• _Exercise goal_
Copy the lines below exactly, starting at the line that contains "HC Ser53→Val laid" and stopping after the last line, and include no other lines.
::: Material to process :::
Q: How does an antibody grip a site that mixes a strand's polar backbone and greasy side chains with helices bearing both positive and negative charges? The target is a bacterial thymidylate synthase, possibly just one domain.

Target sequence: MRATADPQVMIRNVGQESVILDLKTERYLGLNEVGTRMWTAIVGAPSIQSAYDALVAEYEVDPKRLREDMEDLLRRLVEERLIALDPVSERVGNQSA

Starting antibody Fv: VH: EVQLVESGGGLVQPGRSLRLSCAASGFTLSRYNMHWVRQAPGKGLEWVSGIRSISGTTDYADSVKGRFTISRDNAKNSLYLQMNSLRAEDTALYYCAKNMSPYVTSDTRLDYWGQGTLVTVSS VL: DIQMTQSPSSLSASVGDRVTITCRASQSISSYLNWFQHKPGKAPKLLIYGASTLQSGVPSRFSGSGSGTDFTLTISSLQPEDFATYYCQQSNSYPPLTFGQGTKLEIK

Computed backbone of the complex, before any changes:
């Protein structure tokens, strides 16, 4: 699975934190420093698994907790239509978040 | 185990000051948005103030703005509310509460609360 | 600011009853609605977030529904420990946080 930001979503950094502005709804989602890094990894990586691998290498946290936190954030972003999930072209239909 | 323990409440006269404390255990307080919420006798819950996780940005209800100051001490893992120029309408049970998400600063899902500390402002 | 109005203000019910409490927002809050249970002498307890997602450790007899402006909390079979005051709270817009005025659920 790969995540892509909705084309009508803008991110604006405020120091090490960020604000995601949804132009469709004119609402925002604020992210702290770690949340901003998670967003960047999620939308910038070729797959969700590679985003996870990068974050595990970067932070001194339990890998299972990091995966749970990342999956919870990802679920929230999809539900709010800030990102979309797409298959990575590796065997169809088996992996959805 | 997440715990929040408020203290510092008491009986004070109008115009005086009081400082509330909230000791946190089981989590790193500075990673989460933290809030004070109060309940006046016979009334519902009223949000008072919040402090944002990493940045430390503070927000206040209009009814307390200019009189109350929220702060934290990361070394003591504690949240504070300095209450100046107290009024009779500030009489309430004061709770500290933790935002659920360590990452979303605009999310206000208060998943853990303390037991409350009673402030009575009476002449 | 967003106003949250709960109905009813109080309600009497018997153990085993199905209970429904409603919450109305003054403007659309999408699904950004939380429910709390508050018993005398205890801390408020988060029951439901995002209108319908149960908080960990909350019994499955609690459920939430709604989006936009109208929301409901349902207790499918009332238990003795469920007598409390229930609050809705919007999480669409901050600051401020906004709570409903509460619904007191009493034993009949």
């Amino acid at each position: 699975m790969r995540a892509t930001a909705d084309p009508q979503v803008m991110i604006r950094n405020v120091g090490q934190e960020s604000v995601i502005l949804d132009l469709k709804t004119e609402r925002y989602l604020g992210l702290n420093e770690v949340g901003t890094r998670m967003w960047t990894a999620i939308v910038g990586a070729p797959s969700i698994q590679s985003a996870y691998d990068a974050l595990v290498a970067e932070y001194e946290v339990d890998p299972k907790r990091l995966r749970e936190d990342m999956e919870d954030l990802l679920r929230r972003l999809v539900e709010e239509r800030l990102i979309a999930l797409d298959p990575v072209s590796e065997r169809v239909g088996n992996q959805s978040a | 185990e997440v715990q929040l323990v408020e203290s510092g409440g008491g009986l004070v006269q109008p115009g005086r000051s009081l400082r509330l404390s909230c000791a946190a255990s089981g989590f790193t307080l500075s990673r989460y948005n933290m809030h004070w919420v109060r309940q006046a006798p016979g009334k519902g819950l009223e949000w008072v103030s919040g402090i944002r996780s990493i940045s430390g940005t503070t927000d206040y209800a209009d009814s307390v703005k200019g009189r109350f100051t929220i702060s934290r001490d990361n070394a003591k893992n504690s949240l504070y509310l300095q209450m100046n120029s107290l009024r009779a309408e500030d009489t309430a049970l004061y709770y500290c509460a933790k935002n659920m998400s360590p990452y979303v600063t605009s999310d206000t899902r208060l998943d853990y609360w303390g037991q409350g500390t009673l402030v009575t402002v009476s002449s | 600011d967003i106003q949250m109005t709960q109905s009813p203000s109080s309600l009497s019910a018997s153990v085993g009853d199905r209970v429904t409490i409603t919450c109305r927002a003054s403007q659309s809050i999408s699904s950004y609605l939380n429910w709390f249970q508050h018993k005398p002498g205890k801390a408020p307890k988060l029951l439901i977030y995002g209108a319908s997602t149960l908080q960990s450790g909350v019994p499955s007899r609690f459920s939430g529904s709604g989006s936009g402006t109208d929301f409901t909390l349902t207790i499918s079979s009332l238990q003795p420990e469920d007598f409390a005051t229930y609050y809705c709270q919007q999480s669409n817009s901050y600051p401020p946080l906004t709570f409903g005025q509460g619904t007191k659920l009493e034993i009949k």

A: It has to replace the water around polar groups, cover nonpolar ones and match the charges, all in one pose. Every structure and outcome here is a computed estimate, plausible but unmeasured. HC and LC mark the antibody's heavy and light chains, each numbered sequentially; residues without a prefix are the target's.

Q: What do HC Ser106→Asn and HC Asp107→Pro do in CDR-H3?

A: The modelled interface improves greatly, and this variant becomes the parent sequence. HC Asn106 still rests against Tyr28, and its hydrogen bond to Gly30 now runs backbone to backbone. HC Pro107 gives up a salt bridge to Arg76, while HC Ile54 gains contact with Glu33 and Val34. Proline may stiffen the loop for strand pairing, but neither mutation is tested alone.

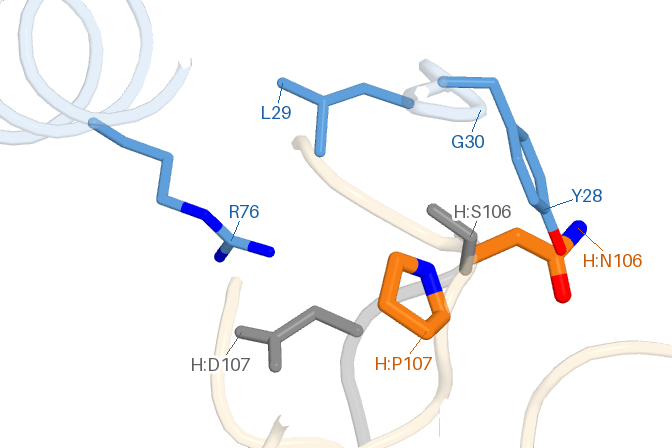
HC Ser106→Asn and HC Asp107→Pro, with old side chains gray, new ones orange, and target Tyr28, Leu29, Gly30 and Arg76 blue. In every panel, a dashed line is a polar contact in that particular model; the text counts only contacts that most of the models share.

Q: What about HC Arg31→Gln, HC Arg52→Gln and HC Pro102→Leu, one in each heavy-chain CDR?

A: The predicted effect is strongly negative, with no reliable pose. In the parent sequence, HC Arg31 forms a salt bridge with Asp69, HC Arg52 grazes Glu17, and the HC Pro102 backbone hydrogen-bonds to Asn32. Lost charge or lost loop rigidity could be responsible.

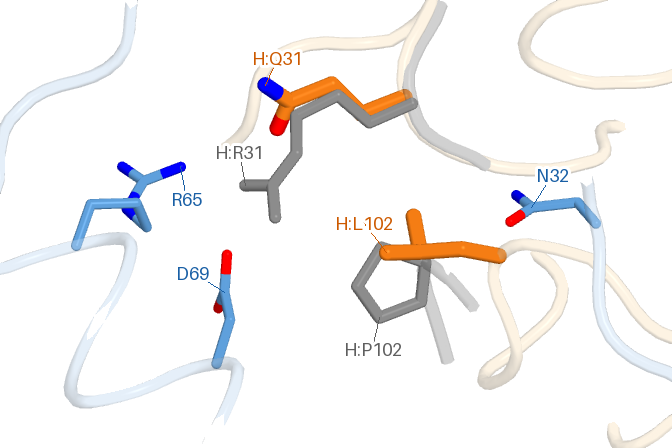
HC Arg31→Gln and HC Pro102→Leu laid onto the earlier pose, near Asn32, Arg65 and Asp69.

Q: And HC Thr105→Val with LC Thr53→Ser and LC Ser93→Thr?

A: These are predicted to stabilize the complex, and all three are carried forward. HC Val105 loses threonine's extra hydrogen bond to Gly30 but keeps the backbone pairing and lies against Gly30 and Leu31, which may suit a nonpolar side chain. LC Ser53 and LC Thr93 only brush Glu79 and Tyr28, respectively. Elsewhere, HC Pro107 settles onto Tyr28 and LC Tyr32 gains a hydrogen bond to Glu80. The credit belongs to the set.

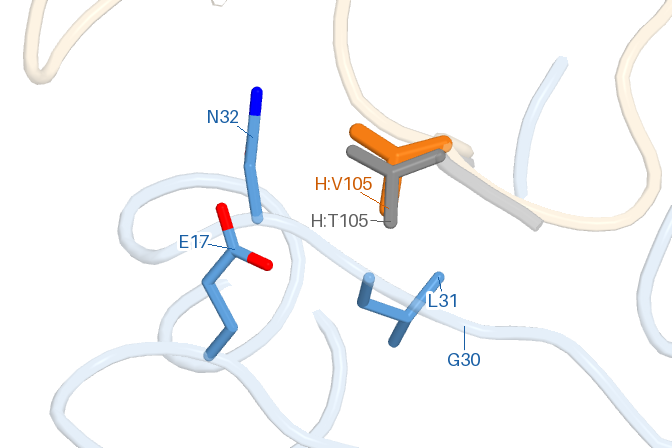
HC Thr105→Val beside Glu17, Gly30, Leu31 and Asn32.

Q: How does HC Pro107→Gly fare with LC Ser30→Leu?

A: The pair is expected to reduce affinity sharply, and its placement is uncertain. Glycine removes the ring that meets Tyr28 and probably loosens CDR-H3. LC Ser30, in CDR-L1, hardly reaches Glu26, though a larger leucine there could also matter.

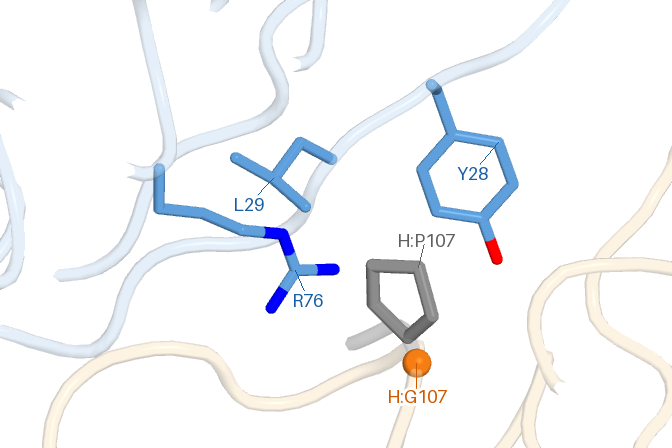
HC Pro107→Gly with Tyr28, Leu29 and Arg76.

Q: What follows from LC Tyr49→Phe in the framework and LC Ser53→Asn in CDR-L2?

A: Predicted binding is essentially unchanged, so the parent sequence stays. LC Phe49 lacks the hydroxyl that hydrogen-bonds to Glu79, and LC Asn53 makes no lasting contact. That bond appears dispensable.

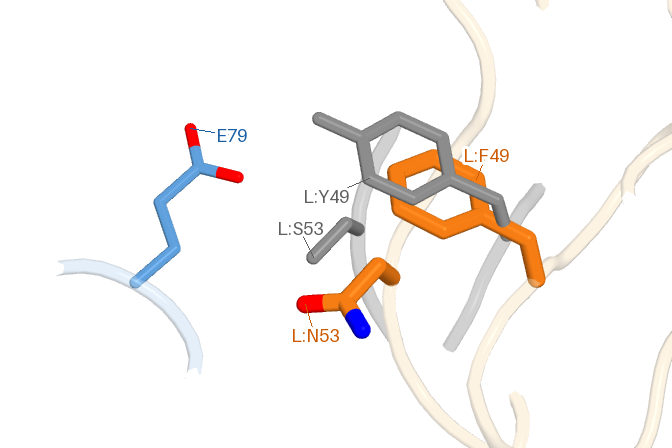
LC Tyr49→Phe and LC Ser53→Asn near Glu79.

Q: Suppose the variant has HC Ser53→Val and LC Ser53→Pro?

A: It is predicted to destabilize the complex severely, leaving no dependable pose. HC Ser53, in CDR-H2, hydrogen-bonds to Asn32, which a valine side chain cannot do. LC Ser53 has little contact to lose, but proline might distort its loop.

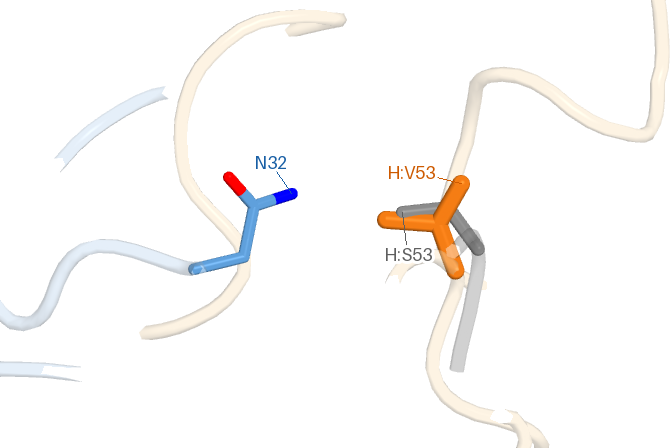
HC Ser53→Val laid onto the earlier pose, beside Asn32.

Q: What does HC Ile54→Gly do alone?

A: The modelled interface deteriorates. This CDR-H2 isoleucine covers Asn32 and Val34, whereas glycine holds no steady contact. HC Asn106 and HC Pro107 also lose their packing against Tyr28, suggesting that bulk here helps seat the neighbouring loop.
:::
• _Response box_
HC Ser53→Val laid onto the earlier pose, beside Asn32.

Q: What does HC Ile54→Gly do alone?

A: The modelled interface deteriorates. This CDR-H2 isoleucine covers Asn32 and Val34, whereas glycine holds no steady contact. HC Asn106 and HC Pro107 also lose their packing against Tyr28, suggesting that bulk here helps seat the neighbouring loop.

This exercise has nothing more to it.